The dictionary’s earliest example is from the title and opening line of “Parlement of Foules,” a poem by Chaucer, believed written around 1381.

The poem, which describes a gathering of birds to choose mates, begins this way: “Here begyneth the Parlement of Foules”

Interestingly, the OED’s first recorded example of “Valentine’s Day” also appears in that poem:

“For this was on seynt Volantynys day / Whan euery bryd comyth there to chese his make” (“For this was on Saint Valentine’s Day / When every bird comes here to choose his mate”).

But the association of “parliament” with owls didn’t appear until much later. The earliest example we’ve found is from “Chicago a Thousand Years Hence,” a 19th-century poem by James Newton Matthews.

The poem, which describes a crumbling cathedral, appeared in the June 12, 1886, issue of The Current, a Chicago weekly magazine. Here’s the relevant passage:
Look on it now! the stately edifice,
That once was palpitant with prayer and praise,
Re-echoes to a parliament of owls,
That perch, by night, upon the shattered stones.

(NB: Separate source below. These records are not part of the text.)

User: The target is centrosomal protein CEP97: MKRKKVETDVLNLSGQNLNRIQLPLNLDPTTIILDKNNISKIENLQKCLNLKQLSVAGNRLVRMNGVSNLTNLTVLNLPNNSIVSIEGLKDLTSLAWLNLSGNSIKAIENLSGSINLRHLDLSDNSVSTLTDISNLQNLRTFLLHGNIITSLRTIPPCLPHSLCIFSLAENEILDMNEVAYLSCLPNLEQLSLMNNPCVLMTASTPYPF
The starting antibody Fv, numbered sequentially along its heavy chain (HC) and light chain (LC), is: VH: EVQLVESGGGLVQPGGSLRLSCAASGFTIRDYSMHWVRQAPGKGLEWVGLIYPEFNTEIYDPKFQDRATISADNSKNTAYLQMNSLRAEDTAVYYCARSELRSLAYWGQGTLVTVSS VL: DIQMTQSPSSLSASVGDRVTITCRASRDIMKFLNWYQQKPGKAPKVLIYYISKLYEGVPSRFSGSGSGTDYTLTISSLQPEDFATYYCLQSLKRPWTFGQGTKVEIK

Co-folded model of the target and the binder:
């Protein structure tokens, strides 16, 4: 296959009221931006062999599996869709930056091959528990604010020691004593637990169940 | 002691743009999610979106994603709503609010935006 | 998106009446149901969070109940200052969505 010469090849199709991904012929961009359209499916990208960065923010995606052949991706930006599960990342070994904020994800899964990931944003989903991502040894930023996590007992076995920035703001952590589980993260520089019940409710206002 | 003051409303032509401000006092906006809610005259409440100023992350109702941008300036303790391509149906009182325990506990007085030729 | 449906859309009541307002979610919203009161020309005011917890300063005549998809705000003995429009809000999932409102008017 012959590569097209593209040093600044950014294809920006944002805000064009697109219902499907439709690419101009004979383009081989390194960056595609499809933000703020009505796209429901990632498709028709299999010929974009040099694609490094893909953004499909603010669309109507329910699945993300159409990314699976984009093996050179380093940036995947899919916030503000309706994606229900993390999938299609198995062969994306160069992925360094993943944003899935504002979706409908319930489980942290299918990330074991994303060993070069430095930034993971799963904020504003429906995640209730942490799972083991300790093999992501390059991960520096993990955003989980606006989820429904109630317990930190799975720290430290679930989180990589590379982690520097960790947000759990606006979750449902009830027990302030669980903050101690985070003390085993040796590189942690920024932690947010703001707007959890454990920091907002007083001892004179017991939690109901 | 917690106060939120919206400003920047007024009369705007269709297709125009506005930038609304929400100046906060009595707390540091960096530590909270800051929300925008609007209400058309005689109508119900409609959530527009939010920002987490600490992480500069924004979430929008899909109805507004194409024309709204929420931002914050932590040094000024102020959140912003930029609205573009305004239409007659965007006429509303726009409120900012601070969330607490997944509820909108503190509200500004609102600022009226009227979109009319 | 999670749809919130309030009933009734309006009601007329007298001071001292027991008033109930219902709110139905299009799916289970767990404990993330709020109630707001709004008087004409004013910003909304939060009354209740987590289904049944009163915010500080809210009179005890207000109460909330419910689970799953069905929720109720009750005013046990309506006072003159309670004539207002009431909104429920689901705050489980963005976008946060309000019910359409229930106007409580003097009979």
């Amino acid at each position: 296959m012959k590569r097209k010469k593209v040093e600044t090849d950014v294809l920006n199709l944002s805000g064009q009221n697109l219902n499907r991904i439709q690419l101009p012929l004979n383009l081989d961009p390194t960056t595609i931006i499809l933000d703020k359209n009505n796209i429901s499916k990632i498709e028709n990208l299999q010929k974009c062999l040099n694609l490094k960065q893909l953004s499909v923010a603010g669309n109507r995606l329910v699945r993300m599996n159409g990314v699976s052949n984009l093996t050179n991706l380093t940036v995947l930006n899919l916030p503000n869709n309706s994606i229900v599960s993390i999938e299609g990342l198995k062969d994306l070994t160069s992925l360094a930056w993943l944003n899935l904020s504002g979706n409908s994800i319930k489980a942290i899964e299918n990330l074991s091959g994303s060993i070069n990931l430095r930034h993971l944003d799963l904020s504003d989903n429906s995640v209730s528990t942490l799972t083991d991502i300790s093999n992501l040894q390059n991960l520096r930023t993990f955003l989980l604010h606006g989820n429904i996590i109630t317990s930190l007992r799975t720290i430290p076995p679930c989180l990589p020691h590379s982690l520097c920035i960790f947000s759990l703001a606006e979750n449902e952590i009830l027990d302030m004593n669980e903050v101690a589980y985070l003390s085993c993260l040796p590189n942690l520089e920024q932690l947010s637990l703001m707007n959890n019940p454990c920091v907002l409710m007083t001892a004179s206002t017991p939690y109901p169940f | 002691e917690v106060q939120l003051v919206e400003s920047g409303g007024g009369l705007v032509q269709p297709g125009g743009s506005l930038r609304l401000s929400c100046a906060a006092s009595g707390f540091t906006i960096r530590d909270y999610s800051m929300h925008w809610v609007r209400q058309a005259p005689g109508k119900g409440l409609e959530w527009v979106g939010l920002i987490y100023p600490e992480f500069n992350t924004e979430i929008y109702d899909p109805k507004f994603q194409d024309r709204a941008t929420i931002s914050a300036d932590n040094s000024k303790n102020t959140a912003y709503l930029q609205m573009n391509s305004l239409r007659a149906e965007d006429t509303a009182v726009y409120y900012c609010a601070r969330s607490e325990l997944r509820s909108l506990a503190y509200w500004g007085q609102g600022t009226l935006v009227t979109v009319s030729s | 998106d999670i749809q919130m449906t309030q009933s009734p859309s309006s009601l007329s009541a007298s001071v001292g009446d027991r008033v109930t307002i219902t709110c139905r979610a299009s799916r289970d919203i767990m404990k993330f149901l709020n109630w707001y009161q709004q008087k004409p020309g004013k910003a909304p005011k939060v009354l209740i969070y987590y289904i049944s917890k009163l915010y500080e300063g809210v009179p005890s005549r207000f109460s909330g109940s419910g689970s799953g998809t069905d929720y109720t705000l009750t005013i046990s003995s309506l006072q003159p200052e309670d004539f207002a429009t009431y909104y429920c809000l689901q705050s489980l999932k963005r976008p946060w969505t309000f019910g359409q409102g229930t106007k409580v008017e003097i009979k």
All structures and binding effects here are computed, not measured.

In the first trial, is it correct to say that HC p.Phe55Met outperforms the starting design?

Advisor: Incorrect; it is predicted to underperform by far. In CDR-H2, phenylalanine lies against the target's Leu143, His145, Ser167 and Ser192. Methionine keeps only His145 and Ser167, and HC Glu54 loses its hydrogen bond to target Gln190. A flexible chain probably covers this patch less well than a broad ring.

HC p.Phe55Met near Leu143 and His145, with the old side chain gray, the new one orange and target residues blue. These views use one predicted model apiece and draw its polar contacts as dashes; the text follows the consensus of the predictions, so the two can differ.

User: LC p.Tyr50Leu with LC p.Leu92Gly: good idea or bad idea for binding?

The American Heritage Dictionary of the English Language (4th ed.) includes many collective nouns for animals under its entry for “flock.” But keep in mind that some of them are found only in very old compilations and may have had little or no existence aside from these lists.

Since Lipton’s very popular book and its successors appeared, the naming of groups of things has become something of a game with his many fans. While these inventions aren’t legitimate historically, some of them are quite imaginative and even beautiful. A favorite of mine: “a chandelier of hummingbirds.”

[Note: This post was updated on Dec. 24, 2022, Dec. 31, 2023, and Jan. 1, 2024.]